-------- EXCERPTED DATA

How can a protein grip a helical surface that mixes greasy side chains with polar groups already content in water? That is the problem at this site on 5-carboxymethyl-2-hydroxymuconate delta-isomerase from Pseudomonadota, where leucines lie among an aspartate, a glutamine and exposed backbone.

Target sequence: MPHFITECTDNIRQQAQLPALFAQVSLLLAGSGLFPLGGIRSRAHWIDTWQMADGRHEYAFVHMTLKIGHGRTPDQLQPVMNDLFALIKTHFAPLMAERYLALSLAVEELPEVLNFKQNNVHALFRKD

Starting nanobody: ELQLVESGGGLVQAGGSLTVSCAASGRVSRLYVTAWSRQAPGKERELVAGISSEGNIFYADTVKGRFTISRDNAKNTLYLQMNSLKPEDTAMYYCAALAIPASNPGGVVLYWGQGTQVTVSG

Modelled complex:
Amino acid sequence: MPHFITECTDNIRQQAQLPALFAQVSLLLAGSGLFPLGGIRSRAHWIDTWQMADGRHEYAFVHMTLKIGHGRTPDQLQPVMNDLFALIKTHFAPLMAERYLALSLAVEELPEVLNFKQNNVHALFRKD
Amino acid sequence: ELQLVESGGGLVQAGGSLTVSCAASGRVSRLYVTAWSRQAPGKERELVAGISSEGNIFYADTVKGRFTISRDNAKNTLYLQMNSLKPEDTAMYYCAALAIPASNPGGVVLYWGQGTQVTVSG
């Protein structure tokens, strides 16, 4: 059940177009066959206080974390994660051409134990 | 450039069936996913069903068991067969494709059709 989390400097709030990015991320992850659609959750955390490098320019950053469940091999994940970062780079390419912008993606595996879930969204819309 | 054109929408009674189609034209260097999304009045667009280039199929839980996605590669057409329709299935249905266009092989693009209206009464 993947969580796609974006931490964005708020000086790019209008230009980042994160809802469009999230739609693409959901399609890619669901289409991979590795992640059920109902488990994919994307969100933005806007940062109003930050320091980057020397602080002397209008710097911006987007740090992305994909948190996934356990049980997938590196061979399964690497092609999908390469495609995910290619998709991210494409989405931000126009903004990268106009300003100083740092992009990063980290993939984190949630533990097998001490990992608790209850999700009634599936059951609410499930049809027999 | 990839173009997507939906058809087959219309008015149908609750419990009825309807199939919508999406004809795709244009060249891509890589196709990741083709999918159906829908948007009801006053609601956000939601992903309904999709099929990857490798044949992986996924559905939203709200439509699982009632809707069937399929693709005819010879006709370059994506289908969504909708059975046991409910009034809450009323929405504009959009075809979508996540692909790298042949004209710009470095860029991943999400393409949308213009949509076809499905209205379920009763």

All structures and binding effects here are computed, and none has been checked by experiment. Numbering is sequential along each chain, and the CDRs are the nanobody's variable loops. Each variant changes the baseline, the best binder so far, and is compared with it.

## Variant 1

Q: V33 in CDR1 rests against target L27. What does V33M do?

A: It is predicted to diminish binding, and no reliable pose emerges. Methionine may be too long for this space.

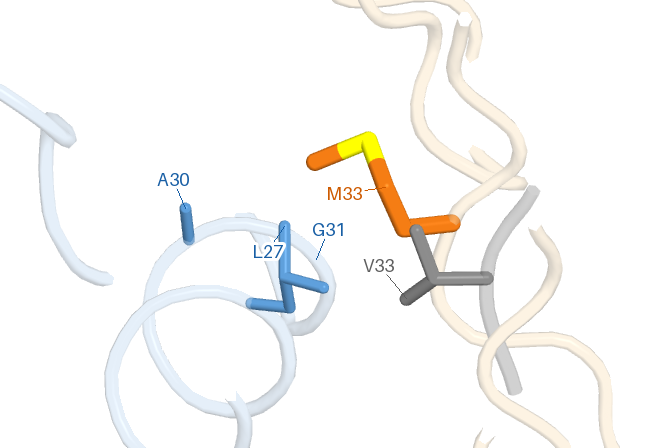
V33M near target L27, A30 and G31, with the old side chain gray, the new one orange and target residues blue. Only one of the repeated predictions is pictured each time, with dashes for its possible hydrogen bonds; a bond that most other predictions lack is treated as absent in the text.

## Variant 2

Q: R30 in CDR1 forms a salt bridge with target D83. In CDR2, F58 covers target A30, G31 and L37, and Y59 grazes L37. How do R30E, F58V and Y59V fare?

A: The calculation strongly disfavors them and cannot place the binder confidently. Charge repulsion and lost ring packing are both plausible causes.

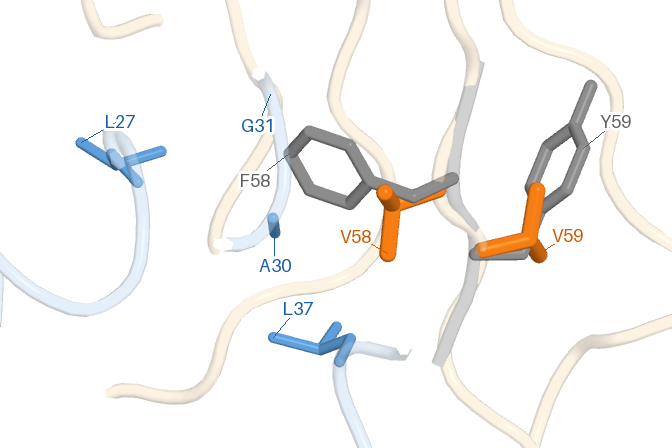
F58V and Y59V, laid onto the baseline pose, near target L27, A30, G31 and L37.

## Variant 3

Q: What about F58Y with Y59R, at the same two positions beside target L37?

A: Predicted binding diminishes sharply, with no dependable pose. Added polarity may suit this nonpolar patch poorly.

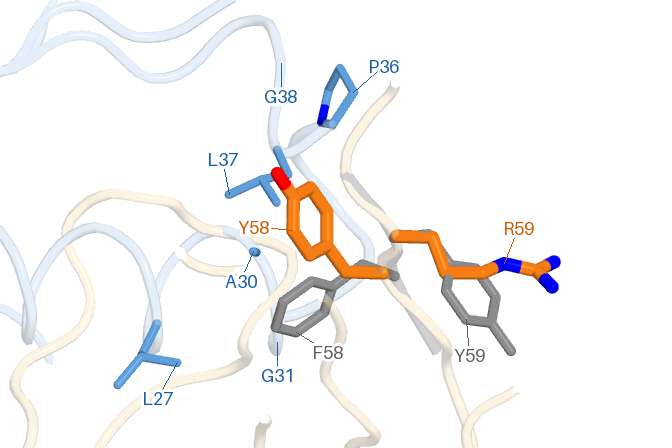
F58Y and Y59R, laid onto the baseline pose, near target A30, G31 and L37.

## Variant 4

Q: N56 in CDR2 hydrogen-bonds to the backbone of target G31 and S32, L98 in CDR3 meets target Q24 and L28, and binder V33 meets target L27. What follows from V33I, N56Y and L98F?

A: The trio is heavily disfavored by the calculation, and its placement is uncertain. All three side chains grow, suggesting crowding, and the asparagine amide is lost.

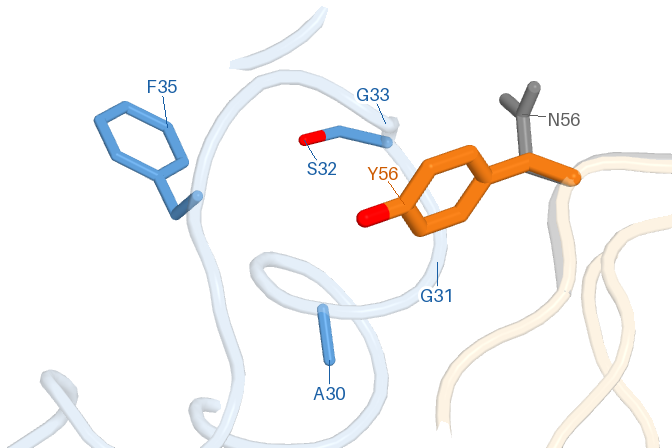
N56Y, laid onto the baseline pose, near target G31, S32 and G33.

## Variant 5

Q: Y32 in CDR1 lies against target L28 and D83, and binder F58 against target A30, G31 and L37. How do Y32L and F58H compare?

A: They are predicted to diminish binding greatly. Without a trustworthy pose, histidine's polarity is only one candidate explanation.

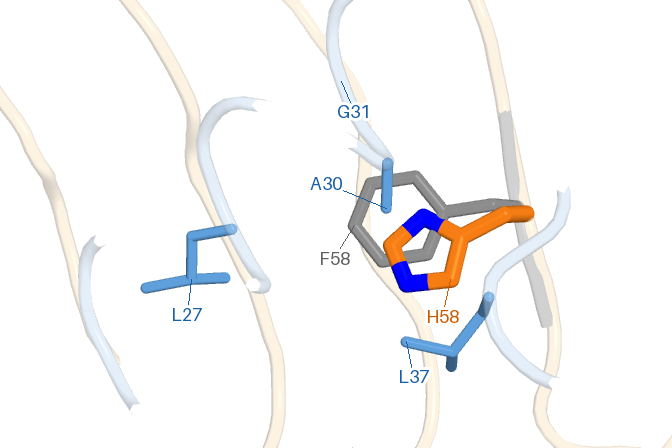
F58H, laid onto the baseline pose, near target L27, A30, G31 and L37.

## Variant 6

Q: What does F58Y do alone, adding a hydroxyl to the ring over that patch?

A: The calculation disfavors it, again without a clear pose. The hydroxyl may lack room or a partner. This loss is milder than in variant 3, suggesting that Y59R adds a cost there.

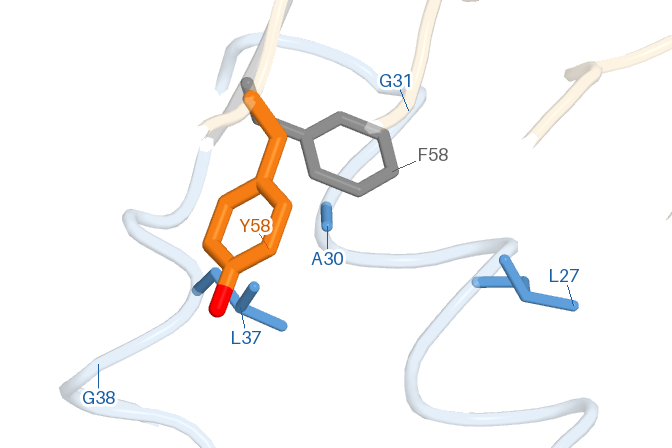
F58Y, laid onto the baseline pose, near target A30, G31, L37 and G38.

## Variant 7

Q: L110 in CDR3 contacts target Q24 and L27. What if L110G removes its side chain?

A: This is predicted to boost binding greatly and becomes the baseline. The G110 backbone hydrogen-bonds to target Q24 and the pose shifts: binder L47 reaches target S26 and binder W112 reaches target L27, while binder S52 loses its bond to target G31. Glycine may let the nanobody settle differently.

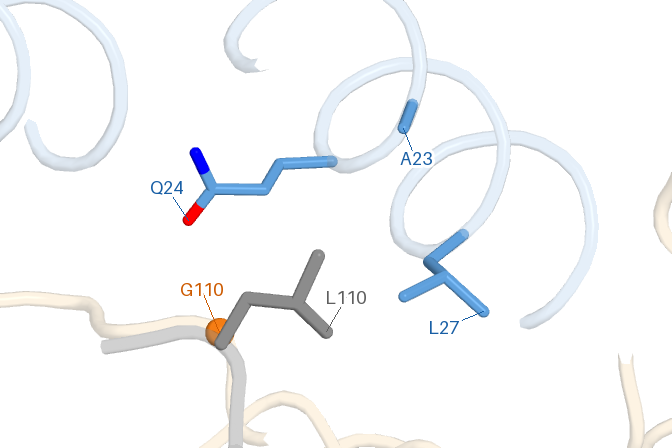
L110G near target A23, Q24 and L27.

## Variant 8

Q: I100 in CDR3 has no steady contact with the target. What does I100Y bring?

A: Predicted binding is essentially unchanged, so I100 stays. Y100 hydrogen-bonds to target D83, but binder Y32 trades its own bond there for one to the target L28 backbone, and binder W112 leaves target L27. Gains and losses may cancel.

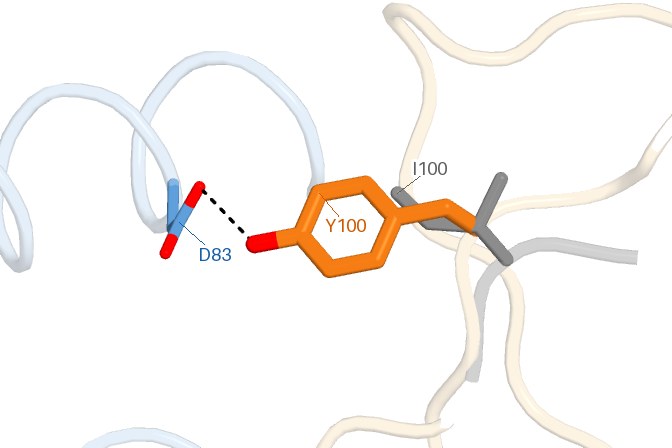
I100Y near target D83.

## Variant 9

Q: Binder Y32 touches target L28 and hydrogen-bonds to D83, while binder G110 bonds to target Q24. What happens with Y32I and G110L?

----------------

__TASK TO COMPLETE__
Write out exactly the lines above between the one with "F58H, laid onto" and the one with "Q: L110 in CDR3", inclusive, with pictures left out.

__RESULT FOR THIS EXERCISE__
F58H, laid onto the baseline pose, near target L27, A30, G31 and L37.

## Variant 6

Q: What does F58Y do alone, adding a hydroxyl to the ring over that patch?

A: The calculation disfavors it, again without a clear pose. The hydroxyl may lack room or a partner. This loss is milder than in variant 3, suggesting that Y59R adds a cost there.

F58Y, laid onto the baseline pose, near target A30, G31, L37 and G38.

## Variant 7

Q: L110 in CDR3 contacts target Q24 and L27. What if L110G removes its side chain?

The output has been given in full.